Udacity Students on Computer Vision and Deep Learning

Here are five Udacity Self-Driving Car students that went above and beyond the project requirements by using trigonometry, color spaces, dashcams, buffers, and teaching other students.

Alright Squares; Let’s Talk Triangles

Andrew Hogan

Andrew digs way back into high school trigonometry to investigate the relationship between the multiple cameras used in the Behavioral Cloning Project. The result is a pretty awesome run:

“As the car is making a stronger turn from the center angle, it can be safely assumed that the distance between the center camera and its goal (point A) is shrinking in relation to when point A was a significant distance away from the car — when steering angle D was 0. This can easily be seen in how far away the most distant center point on the road is when the car is driving straight versus when it is in a 25 degree turn. After getting tired of manually calculating SOH CAH TOA/law of cosines and sines over and over again, I wrote a couple python scripts to chart out what the change in the angle would be given a center angle and a distance between each camera along with a distance to the goal at 0 degrees and the distance to the goal at the given angle.”

Finding Lane Lines with Colour Thresholds

Joshua Owoyemi

Joshua is a Nigerian PhD student at a Japanese university, making him a perfect example of Udacity’s goal of democratizing education. He also does a terrific job experimenting with various color spaces for isolating lane lines:

“We know that white is represented by (255,255,255) in both RGB and HSL colour space, but we have to ascertain the values for the yellow lane colour. To do this, I pulled out colour picker from the Inkscape software, just to have a visual representation.”

My Dashcam And My Lane Finding Algorithm

Chris Edwards

Chris bought a dashcam and super-imposed his lane-finding algorithm on one of his regular routes — up the 5 in San Diego:

“I found it eerily calming to safely watch a drive I do way too often. It’s like the difference between watching a horse and being dragged behind one. The video starts just after what I believe to be the most dangerous on-ramp in the world. Having survived that, we can check out the camera, my driving, and my algorithm’s ability to find lane lines.”

CarND Project 1: Lane Lines Detection — A Complete Pipeline

Kirill Danilyuk

Kirill goes way beyond the requirements in his initial lane-finding project, and builds a computer vision pipeline that can identify lanes in all sorts of conditions. In particular, he develops a nice stability heuristic:

“Lane lines stability. This is an important issue to be addressed. There are several stabilization techniques I used:

1. Buffers. My lane line objects memorize N recent states and update the buffer itself by inserting a line state from the current frame.

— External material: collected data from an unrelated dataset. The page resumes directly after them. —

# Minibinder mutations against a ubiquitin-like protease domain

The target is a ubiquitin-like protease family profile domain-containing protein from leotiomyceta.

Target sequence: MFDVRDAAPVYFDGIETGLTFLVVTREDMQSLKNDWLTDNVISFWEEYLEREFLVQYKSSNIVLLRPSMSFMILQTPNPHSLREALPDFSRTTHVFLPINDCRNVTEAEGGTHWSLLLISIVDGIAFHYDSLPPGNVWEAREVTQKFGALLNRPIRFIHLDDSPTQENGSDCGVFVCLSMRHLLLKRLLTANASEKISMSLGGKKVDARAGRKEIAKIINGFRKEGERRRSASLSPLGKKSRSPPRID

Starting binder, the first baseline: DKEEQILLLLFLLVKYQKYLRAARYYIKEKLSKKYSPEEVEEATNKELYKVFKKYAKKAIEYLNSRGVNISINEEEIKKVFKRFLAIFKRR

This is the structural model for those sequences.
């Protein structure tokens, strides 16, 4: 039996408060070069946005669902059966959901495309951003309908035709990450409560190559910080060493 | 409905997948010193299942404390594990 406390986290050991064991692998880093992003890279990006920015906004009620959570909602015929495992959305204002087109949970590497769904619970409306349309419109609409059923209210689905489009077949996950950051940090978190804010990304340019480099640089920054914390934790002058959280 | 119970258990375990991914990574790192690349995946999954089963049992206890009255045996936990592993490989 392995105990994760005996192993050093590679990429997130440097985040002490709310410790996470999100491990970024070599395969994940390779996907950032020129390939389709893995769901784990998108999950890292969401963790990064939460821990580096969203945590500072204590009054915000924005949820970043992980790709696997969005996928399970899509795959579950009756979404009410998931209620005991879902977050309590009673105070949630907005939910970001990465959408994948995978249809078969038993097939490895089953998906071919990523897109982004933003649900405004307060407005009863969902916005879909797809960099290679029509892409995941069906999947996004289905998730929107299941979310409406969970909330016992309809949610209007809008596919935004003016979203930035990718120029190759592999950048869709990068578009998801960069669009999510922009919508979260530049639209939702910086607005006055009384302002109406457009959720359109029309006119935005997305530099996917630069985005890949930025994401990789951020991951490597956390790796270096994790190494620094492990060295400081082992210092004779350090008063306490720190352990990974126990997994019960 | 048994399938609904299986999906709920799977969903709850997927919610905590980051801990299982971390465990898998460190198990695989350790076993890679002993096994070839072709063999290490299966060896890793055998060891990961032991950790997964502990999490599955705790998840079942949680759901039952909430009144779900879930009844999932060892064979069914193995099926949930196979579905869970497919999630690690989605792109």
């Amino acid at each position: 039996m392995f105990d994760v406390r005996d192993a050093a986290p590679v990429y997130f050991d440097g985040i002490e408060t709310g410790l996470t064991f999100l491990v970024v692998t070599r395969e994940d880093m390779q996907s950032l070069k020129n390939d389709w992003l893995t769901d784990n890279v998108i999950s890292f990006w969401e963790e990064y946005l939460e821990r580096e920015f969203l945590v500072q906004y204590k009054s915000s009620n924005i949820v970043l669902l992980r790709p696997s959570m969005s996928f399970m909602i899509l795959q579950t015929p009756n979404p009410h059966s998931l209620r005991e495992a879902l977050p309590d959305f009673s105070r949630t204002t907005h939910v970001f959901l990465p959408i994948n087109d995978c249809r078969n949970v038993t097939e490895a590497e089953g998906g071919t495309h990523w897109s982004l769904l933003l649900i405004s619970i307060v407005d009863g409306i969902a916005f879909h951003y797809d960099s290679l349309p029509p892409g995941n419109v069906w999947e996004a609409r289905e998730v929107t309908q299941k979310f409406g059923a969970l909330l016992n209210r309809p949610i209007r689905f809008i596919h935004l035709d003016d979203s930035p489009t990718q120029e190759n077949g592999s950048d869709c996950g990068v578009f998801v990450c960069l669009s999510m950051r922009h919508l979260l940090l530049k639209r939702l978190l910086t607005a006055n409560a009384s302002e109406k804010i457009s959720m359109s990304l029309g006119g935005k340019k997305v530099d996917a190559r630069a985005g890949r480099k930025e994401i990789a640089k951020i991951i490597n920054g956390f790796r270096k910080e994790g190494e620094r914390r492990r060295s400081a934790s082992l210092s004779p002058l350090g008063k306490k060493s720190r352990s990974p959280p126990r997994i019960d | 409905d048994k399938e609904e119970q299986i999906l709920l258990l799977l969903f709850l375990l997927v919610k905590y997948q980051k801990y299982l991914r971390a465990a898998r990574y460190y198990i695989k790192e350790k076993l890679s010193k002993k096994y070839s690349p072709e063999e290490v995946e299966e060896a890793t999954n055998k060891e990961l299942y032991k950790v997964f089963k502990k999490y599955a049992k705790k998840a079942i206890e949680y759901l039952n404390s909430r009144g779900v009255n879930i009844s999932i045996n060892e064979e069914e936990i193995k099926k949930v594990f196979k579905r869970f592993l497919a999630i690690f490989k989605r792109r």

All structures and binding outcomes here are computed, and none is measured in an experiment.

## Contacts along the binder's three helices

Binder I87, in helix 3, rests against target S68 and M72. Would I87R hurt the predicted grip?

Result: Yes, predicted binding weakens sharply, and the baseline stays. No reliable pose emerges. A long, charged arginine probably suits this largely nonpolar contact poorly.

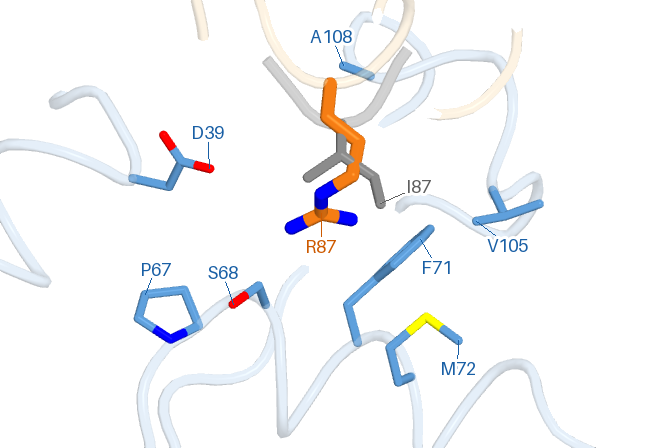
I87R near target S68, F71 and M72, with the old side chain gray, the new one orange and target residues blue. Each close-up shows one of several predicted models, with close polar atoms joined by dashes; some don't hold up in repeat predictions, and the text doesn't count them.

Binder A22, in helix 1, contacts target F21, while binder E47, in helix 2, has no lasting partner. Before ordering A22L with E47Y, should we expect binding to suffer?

2. Smarter lane line state updates. If we still get noisy data after our filtering efforts, line fitting can easily go wrong. If we see that the estimated slope of the fitted line from the current frame differs too much from the buffer’s average, we need to treat this line more conservatively. For this very purpose, I created DECISION_MAT, which is a simple decision matrix on how to combine current line position and buffer’s average position.”

Teaching a car to drive with deep learning

Robin Stringer

Robin has an easy-to-follow writeup of my sequence of videos demonstrating an iterative approach to completing the Behavioral Cloning Project. Start with some basic data, normalize it, augment it, add side cameras, and keep going:

“This is the stage at which the car began to make it around the track successfully for me. The behavioral cloning project is a great lesson in the fun and value in experimentation when working with deep learning. Altering model architecture and parameters help us build an intuition of how convolutions, drop out layers and subsamples work together to make a useful model.”